De Lima Rivero A R, Farías Tamoy M N, Tortolero Leal E, Navarro Aguilera M C, Contreras Alvarez V T
Laboratorio Protozoología, Centro Biología Molecular de Parásitos, Facultad Ciencias de la Salud, Universidad de Carabobo, Bárbula, Valencia, Venezuela.

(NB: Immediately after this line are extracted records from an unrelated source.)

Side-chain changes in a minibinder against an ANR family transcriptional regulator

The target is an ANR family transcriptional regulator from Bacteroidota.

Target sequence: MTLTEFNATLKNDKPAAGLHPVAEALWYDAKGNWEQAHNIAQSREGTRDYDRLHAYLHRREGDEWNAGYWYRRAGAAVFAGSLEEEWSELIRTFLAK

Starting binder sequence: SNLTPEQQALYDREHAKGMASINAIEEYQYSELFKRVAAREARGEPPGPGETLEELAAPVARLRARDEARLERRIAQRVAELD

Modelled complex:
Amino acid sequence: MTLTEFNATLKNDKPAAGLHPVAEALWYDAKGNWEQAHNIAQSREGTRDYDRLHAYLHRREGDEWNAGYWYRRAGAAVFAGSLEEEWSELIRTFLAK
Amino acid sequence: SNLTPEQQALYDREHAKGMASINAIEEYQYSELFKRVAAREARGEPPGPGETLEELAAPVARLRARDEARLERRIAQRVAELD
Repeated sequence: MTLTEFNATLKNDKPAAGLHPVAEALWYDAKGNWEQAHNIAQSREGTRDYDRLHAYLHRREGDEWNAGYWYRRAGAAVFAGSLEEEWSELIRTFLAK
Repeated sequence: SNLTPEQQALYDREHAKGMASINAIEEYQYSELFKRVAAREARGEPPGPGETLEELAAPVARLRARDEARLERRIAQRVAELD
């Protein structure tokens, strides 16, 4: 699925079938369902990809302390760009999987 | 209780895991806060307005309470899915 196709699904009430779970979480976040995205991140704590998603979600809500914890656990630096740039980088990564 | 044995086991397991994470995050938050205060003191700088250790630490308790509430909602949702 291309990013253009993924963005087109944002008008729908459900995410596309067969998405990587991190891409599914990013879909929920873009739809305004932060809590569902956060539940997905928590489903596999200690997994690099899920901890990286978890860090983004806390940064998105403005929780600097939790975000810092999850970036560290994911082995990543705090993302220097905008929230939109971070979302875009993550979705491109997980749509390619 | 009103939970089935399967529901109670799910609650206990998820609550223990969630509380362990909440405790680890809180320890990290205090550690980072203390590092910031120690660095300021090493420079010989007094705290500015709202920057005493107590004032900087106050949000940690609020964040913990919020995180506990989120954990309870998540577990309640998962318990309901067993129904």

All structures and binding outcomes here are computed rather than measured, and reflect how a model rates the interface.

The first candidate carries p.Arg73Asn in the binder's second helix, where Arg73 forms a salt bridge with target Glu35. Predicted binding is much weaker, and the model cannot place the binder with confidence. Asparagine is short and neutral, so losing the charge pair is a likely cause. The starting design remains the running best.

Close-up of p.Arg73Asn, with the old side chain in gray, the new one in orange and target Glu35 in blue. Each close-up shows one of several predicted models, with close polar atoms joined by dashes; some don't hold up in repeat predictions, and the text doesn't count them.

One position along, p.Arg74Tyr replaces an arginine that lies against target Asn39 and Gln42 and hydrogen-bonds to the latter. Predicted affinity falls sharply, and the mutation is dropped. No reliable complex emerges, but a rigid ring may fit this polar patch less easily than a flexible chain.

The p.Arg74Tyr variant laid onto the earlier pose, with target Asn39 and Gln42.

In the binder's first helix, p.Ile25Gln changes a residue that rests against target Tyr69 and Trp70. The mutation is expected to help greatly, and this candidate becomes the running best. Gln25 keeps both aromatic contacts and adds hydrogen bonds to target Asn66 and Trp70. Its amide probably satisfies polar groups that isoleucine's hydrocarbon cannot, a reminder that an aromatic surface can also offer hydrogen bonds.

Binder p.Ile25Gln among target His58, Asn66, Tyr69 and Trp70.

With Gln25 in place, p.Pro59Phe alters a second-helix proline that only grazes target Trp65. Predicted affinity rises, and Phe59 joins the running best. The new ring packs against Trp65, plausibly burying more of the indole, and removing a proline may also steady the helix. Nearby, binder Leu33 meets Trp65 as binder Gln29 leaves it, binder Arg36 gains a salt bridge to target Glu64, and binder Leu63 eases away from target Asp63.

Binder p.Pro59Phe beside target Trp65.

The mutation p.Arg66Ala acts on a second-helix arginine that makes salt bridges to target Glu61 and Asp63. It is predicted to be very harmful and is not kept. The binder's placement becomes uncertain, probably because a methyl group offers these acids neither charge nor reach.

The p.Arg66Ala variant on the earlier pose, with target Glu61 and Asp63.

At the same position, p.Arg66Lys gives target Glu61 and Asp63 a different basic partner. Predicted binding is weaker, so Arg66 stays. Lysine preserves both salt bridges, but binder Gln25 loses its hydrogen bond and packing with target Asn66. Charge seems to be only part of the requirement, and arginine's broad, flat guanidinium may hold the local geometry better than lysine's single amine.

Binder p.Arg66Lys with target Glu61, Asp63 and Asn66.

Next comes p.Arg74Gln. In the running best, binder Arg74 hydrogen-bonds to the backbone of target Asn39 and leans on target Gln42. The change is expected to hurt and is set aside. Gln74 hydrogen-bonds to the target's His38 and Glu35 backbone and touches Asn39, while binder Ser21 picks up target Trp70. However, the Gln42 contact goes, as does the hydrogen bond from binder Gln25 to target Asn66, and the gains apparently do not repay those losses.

Acta Cient Venez. 2001;52(4):235-47.
Protein and glycoprotein fractions are used for Chagas' disease diagnosis, but they are degraded by parasite endogenous proteases. Therefore protease inhibitors are used for their conservation increasing the antigen cost. The possibility of using protease-resistant glycosidic fractions could solve this problem allowing to obtain stable antigens, with a high sensitivity at a lower cost. This proposal is reinforced by the existence of anti-galactosyl antibodies against T. cruzi oligosaccharic fractions in sera from chagasic patients. The aim of this work was to obtain T. cruzi glycosidic fractions and to evaluate their possible use for Chagas' disease serologic diagnosis. Total protein and glycoproteins from the four stages of T. cruzi were obtained. The glycosidic fractions were obtained by exhaustive proteolysis with Proteinase K. Protein, glycoprotein and glycosidic profiles were analysed by SDS-PAGE followed by staining proteins (Coomassie/silver) or glycoproteins and glycosidic fractions (APABGP). Antigenicity of the different fractions was determined by Western Blot and luminography, using control hyperimmune serum anti-epimastigote and a "pool" of chagasic human sera. Finally, the capacity of the glycosidic fractions to discriminate chagasic and non-chagasic human sera and the sensitivity of the fractions respect to control serum, were determined by ELISA. Main findings were: a) there are peptides, glycopeptides and glycosidic fractions that are common and specific to parasite stages; b) there are more antigenic glycoproteins in epimastigotes and metacyclics than in trypomastigotes and amastigotes; c) there is a correlation between the glycosidic fraction-pattern and the host type; d) glycosidic fractions can be used as antigens to discriminate, by ELISA, chagasic and non chagasic patients, but show lower titers with respect to total proteic and glycoprotein antigens. It is concluded that it is possible to develop a diagnostic kit for Chagas' disease employing glycosidic fractions, eliminating the disadvantages of the current kits.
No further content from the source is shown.